In the data below, which lines contain "nanobody"? List them by copying each one.

◆ ◆ ◆ ◆ ◆ ◆ ◆

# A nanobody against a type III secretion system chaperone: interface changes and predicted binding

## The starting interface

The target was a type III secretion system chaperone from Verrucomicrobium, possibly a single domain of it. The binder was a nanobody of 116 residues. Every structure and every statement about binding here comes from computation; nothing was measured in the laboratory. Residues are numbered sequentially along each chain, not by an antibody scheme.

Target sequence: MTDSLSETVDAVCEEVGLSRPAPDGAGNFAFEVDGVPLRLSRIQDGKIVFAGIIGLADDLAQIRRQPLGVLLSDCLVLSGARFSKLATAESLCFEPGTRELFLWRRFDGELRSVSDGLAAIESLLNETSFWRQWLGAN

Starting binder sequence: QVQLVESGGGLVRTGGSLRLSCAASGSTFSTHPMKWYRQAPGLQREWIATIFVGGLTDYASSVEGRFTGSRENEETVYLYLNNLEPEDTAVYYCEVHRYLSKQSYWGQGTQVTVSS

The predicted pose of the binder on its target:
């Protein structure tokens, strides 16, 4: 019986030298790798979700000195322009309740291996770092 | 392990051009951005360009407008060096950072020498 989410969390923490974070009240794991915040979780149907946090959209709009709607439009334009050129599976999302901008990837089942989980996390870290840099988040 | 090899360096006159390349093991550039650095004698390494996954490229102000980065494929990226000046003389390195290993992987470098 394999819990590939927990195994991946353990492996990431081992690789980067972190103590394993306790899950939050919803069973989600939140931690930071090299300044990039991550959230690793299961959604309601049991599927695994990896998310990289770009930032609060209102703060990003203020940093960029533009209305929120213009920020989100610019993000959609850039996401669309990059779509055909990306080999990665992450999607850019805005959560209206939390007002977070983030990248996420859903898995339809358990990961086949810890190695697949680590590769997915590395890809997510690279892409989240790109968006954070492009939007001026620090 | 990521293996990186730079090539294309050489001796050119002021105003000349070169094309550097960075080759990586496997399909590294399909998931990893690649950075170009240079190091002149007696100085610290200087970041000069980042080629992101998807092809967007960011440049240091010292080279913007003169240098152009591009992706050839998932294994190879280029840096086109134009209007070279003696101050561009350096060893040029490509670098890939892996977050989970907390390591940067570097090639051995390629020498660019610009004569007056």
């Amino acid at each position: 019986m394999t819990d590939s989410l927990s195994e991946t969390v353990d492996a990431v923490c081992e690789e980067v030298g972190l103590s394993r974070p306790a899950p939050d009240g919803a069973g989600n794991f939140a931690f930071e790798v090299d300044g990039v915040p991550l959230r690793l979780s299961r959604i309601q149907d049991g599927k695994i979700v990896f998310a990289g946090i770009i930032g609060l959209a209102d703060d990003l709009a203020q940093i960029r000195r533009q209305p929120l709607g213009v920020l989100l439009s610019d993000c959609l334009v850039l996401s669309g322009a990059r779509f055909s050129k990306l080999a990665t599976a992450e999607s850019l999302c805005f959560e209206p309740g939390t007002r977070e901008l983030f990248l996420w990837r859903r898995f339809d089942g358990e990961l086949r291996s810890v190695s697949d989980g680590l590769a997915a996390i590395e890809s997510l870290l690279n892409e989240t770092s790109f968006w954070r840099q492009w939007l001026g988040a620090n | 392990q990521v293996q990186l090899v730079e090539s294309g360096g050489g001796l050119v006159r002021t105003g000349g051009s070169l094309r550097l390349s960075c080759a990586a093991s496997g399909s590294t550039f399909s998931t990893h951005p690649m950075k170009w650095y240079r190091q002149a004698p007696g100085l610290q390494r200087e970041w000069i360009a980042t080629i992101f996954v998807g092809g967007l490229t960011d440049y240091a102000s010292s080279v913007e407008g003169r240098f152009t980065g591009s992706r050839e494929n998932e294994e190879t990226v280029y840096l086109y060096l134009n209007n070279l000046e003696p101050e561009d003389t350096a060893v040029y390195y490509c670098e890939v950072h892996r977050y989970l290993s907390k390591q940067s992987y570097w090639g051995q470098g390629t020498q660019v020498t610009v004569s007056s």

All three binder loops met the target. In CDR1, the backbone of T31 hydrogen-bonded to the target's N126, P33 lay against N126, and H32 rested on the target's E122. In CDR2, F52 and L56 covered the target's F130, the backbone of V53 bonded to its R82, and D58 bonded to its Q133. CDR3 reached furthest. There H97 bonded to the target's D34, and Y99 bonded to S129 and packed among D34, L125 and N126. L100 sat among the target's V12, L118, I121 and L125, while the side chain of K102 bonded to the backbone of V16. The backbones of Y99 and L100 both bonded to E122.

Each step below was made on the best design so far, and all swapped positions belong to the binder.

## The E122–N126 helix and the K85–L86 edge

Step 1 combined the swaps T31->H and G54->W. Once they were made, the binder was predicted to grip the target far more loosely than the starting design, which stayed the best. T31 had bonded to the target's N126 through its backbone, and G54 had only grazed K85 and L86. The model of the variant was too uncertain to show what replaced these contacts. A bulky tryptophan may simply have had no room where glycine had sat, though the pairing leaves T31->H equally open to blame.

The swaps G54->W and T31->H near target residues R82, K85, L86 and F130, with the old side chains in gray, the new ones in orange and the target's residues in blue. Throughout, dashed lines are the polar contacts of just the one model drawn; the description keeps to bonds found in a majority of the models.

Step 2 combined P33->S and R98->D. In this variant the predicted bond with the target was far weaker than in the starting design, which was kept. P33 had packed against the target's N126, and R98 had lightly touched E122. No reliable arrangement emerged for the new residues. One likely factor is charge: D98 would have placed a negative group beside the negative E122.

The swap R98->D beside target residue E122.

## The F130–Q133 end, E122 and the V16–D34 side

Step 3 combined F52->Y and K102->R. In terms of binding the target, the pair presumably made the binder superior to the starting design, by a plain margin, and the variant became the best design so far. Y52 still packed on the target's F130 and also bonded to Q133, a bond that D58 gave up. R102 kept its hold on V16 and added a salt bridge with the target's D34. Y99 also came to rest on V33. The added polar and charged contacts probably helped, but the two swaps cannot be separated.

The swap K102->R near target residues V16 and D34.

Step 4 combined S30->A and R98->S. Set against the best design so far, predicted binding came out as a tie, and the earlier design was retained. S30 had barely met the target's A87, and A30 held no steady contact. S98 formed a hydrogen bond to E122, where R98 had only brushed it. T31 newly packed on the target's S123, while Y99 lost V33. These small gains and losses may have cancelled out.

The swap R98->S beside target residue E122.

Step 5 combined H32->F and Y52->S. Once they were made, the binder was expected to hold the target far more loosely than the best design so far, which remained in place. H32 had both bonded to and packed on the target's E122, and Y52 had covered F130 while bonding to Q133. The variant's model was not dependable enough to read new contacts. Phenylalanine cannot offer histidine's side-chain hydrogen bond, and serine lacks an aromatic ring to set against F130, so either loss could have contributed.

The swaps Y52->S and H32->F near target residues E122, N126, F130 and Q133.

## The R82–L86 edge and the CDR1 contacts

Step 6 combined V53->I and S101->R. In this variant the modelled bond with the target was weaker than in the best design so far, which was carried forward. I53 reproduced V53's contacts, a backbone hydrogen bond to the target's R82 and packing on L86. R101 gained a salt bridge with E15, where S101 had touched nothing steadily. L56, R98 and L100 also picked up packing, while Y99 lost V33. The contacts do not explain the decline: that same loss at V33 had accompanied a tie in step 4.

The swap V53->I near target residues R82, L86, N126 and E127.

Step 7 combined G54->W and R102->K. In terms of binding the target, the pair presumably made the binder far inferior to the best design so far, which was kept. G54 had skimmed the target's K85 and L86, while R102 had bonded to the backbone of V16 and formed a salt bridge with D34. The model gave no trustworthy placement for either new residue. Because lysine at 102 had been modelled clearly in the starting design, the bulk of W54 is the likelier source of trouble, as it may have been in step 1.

◆ ◆ ◆ ◆ ◆ ◆ ◆

_TASK RESULT_
# A nanobody against a type III secretion system chaperone: interface changes and predicted binding
The target was a type III secretion system chaperone from Verrucomicrobium, possibly a single domain of it. The binder was a nanobody of 116 residues. Every structure and every statement about binding here comes from computation; nothing was measured in the laboratory. Residues are numbered sequentially along each chain, not by an antibody scheme.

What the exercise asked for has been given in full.